While QCOs are meant to prevent import of low-quality products, Mookerji writes “the idea is also to block dumping from China at cheap prices and strengthen India’s position in the supply chain. That is bothering the textiles industry, estimated at $165 billion (around Rs 13.7 trillion at the current rate of conversion). As a large portion of the supply of yarn comes from China at cheaper rates, blocking imports from that country has resulted in yarn shortages.”
According to the textile industry, China provides stability in price and quality. "With that gone, it’s a fresh problem for the textile industry, which has gone through tough times in the recent past for various domestic and international reasons. The industry is asking for nothing short of removal of those QCOs, which are resulting in non-tariff barriers on textile businesses. If Chinese products can be allowed in certain sectors, why not in textile, is the question.”
MSMEs view QCOs as a hurdle: Micro, small and medium enterprises (MSMEs) and small weavers, already upset that there’s nothing for them in the textile production-linked incentive (PLI) scheme because of the quantum involved, say that the QCOs are a hurdle they can do without.

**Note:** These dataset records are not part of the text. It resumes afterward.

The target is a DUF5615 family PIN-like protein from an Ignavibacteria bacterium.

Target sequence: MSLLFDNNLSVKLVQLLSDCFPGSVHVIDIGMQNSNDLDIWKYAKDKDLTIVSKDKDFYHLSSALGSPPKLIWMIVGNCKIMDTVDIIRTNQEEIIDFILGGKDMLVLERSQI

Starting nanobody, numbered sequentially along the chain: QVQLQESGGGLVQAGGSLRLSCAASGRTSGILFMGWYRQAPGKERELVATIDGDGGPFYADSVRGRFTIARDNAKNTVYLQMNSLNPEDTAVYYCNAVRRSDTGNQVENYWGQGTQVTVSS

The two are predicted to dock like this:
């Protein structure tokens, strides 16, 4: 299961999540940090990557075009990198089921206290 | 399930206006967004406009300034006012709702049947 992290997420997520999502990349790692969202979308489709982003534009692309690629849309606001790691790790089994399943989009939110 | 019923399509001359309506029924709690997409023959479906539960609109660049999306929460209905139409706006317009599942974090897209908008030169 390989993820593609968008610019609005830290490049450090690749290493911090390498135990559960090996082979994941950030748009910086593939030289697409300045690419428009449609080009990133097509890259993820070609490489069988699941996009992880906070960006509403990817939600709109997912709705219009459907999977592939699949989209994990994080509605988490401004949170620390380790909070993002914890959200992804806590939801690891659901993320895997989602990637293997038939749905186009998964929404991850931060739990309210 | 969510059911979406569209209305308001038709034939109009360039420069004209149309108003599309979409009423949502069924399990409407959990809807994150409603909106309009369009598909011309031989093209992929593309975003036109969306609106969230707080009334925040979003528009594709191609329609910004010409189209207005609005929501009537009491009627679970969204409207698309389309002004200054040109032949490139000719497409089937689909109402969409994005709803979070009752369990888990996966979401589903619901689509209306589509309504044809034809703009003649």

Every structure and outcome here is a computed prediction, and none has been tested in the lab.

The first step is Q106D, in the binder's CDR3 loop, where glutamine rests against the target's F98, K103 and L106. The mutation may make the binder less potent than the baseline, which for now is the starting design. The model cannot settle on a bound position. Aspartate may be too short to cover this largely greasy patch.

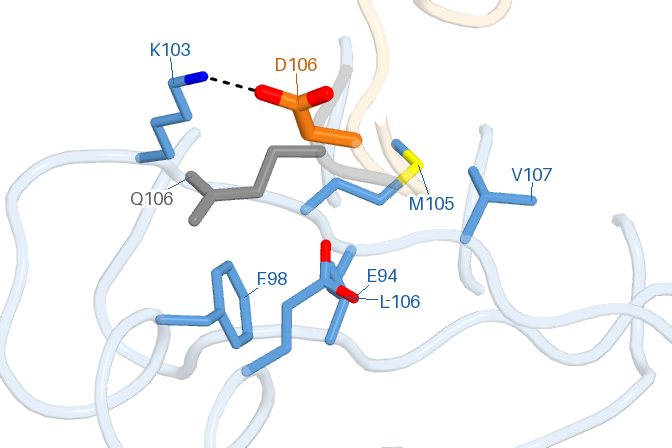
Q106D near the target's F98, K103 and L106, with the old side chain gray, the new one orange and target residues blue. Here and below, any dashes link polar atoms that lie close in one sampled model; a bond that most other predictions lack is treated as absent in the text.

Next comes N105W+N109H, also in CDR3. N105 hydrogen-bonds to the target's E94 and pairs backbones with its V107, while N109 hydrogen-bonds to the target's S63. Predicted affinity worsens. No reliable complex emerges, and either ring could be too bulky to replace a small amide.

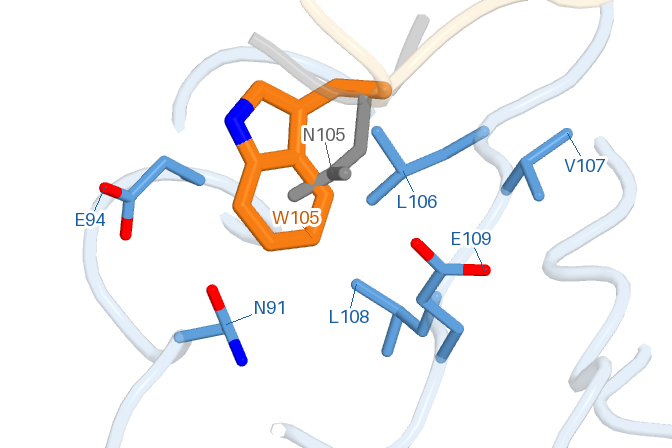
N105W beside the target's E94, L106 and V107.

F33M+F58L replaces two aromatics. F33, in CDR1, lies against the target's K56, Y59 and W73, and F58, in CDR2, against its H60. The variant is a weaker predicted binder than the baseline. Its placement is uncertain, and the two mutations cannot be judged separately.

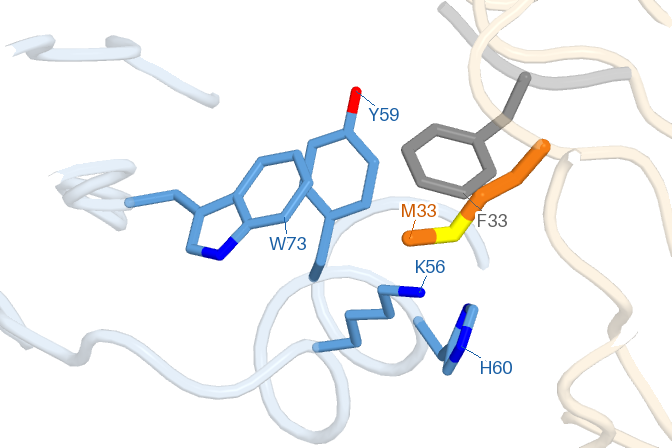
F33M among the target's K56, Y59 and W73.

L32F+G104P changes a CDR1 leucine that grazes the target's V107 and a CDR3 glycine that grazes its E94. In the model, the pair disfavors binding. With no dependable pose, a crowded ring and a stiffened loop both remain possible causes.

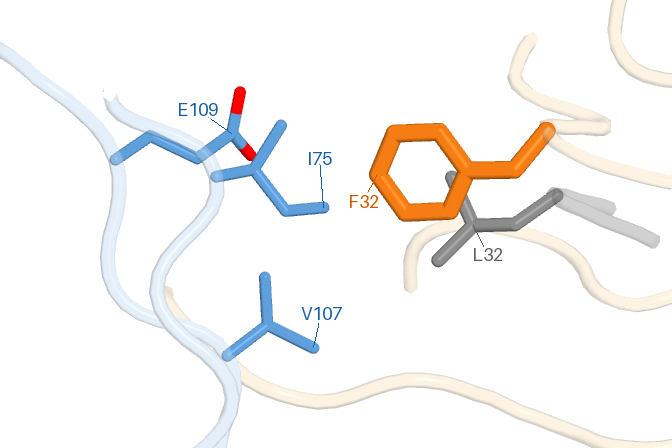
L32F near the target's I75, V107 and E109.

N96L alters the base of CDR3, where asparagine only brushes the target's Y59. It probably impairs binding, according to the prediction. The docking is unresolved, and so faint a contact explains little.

The list of orders on quality control talks about complex technical specifications that many of the textile traders may not fully understand. The items covered under the QCOs range from laminated high-density polyethylene woven geomembranes for waterproof lining to clothing made of limited flame spread materials, and the list is quite extensive.
The Bureau of Indian Standards (BIS) oversees the quality standardisation exercise for goods and articles across categories and sectors, from air conditioners to fans to kitchenware and clothes. In fact, central government ministries and departments issue QCOs after consultations with BIS. Any violation of the order can result in heavy penalties and even imprisonment.
There are reports suggesting that this year will see a further expansion of the list, with QCOs tapping some newer areas.